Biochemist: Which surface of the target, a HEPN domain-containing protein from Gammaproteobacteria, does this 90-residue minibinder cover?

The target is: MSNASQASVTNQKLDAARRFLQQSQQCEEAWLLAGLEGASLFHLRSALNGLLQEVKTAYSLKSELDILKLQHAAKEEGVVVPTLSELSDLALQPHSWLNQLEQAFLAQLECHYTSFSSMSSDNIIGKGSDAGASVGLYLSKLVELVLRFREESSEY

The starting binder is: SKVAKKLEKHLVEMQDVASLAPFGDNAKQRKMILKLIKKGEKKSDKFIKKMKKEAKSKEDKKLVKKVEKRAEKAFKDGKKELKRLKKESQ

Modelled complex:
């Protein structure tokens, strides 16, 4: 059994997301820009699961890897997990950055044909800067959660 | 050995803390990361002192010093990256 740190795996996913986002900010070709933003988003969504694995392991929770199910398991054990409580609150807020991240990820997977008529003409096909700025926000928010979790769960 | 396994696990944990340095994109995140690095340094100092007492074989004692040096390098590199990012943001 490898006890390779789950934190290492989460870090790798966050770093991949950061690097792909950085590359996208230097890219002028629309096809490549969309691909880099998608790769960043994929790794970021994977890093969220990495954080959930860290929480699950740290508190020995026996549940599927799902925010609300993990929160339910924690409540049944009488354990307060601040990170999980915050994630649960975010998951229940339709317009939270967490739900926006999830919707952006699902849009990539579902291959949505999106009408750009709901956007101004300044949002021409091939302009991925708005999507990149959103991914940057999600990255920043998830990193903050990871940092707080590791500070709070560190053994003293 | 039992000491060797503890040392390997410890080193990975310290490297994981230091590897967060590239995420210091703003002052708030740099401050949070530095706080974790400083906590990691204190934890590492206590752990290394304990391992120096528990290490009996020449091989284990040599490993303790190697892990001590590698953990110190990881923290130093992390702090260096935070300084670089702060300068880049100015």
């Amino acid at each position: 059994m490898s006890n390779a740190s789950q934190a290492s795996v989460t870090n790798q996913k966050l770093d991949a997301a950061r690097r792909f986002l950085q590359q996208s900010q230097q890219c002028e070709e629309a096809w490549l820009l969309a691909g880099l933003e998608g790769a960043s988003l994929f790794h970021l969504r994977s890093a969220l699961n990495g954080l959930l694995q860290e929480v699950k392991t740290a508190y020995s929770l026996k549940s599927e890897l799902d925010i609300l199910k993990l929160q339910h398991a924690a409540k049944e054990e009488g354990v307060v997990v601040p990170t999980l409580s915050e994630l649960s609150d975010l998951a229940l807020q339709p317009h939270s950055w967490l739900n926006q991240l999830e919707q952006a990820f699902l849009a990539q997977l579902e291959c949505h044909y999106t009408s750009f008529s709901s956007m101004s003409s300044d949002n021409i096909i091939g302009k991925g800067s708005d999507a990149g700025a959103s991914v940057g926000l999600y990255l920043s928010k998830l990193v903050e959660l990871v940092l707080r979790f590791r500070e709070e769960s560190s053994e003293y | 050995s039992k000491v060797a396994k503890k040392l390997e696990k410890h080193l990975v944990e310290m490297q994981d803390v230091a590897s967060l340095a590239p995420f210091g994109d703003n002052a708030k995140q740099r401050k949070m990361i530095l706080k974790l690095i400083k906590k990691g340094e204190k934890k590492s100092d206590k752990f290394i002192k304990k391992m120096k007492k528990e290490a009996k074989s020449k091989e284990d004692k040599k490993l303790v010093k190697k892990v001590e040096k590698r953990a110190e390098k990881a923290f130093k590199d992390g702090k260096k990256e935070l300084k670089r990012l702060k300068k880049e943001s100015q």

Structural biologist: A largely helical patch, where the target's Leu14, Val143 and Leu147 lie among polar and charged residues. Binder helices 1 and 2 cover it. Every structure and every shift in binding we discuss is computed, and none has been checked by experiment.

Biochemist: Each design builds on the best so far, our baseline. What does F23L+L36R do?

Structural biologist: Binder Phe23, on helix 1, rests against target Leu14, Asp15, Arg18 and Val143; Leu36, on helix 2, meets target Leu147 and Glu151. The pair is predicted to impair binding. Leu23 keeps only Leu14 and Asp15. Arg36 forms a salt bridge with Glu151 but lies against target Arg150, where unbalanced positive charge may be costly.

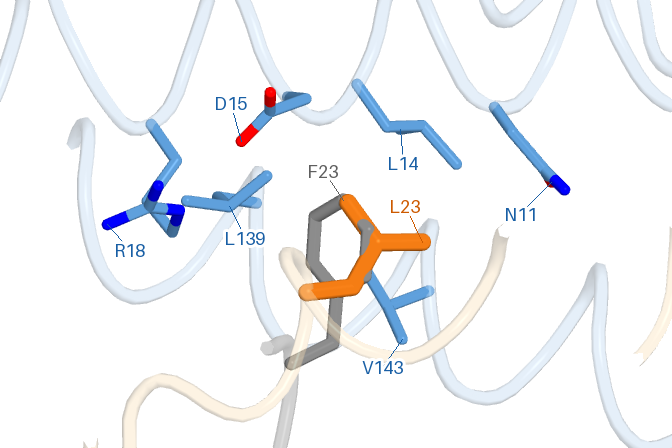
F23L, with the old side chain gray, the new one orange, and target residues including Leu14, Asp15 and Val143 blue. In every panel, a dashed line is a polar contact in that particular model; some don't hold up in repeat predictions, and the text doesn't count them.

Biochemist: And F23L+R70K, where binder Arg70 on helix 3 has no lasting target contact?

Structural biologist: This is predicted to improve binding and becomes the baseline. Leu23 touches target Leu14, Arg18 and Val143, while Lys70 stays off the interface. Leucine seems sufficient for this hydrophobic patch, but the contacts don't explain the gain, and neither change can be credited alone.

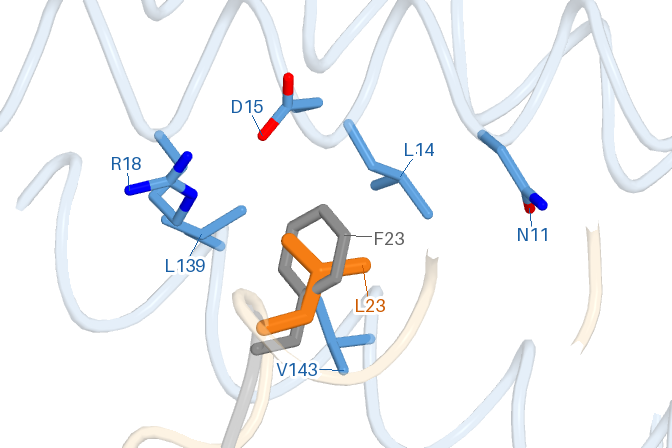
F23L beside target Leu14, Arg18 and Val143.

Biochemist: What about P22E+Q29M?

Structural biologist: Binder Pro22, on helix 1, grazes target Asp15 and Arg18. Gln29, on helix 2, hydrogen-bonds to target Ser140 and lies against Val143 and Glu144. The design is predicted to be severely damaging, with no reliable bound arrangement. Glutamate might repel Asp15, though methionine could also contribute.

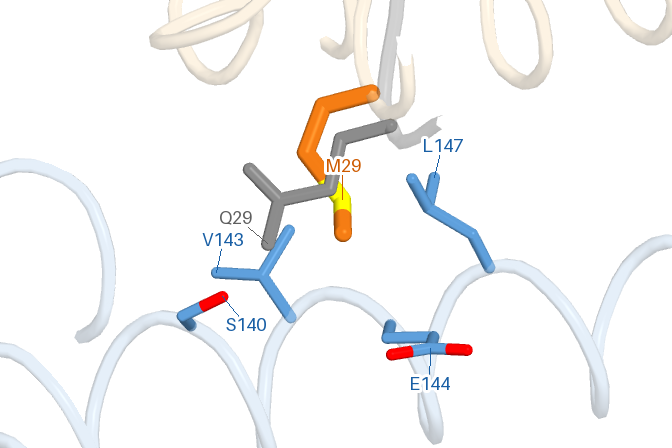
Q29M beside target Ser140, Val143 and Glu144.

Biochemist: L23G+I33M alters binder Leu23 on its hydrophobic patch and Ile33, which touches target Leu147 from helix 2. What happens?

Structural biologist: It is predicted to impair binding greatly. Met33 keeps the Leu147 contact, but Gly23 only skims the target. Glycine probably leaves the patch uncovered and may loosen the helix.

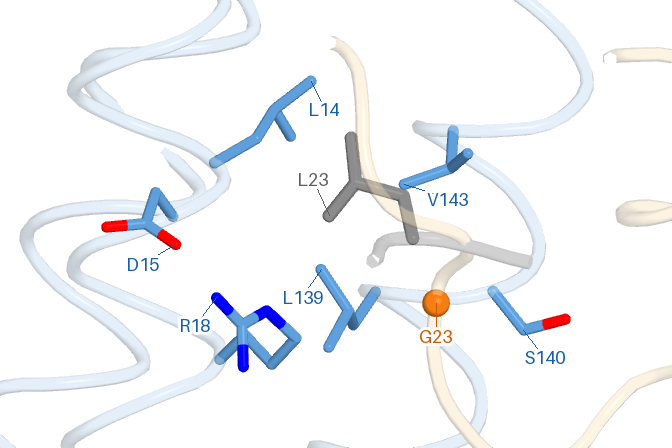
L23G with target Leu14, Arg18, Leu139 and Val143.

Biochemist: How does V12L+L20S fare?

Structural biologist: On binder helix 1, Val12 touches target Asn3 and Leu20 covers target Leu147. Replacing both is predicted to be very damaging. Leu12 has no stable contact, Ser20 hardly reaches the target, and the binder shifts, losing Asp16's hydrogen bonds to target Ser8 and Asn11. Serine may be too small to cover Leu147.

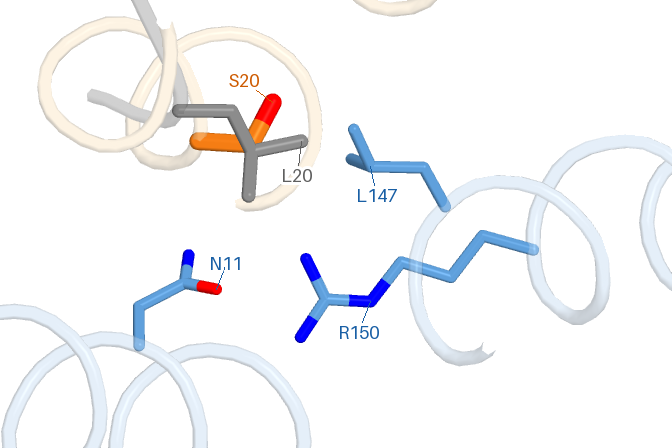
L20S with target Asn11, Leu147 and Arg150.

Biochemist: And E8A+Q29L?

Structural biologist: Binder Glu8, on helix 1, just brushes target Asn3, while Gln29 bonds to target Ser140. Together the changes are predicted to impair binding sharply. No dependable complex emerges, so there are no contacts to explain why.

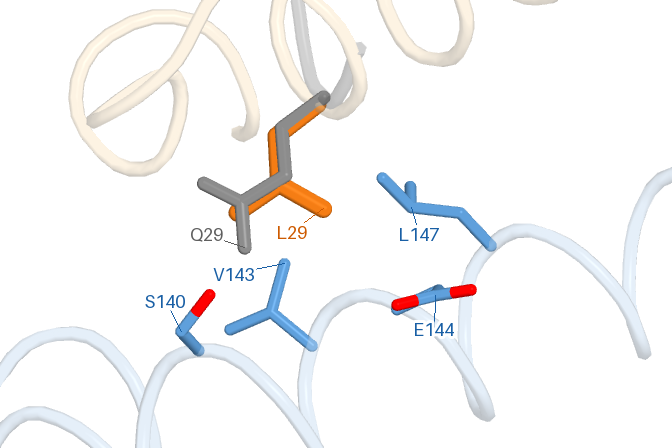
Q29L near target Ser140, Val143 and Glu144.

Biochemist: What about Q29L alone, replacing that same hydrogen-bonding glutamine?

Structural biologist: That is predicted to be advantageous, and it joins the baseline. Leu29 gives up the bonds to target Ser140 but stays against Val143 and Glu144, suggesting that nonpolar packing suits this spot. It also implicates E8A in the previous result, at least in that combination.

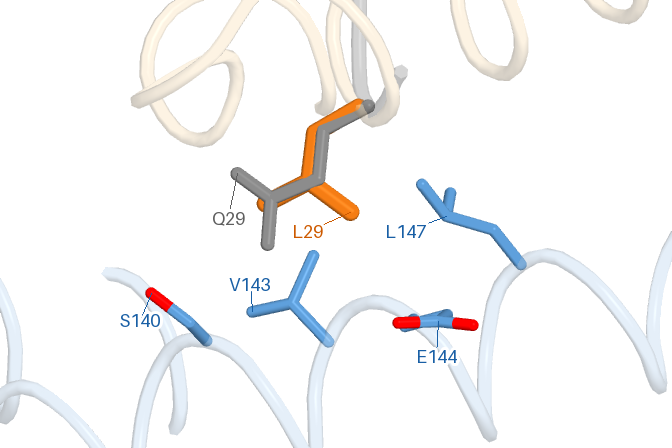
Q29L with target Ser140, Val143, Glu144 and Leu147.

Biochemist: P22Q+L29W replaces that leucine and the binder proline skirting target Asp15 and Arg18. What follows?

----

* Requirement: Working from the data above, repeat exactly, and only, the lines that begin at the line containing "Biochemist: And F23L+R70K, where" and stop after the line containing "Biochemist: And E8A+Q29L?"; pictures are not copied.

* Exercise answer:
Biochemist: And F23L+R70K, where binder Arg70 on helix 3 has no lasting target contact?

Structural biologist: This is predicted to improve binding and becomes the baseline. Leu23 touches target Leu14, Arg18 and Val143, while Lys70 stays off the interface. Leucine seems sufficient for this hydrophobic patch, but the contacts don't explain the gain, and neither change can be credited alone.

F23L beside target Leu14, Arg18 and Val143.

Biochemist: What about P22E+Q29M?

Structural biologist: Binder Pro22, on helix 1, grazes target Asp15 and Arg18. Gln29, on helix 2, hydrogen-bonds to target Ser140 and lies against Val143 and Glu144. The design is predicted to be severely damaging, with no reliable bound arrangement. Glutamate might repel Asp15, though methionine could also contribute.

Q29M beside target Ser140, Val143 and Glu144.

Biochemist: L23G+I33M alters binder Leu23 on its hydrophobic patch and Ile33, which touches target Leu147 from helix 2. What happens?

Structural biologist: It is predicted to impair binding greatly. Met33 keeps the Leu147 contact, but Gly23 only skims the target. Glycine probably leaves the patch uncovered and may loosen the helix.

L23G with target Leu14, Arg18, Leu139 and Val143.

Biochemist: How does V12L+L20S fare?

Structural biologist: On binder helix 1, Val12 touches target Asn3 and Leu20 covers target Leu147. Replacing both is predicted to be very damaging. Leu12 has no stable contact, Ser20 hardly reaches the target, and the binder shifts, losing Asp16's hydrogen bonds to target Ser8 and Asn11. Serine may be too small to cover Leu147.

L20S with target Asn11, Leu147 and Arg150.

Biochemist: And E8A+Q29L?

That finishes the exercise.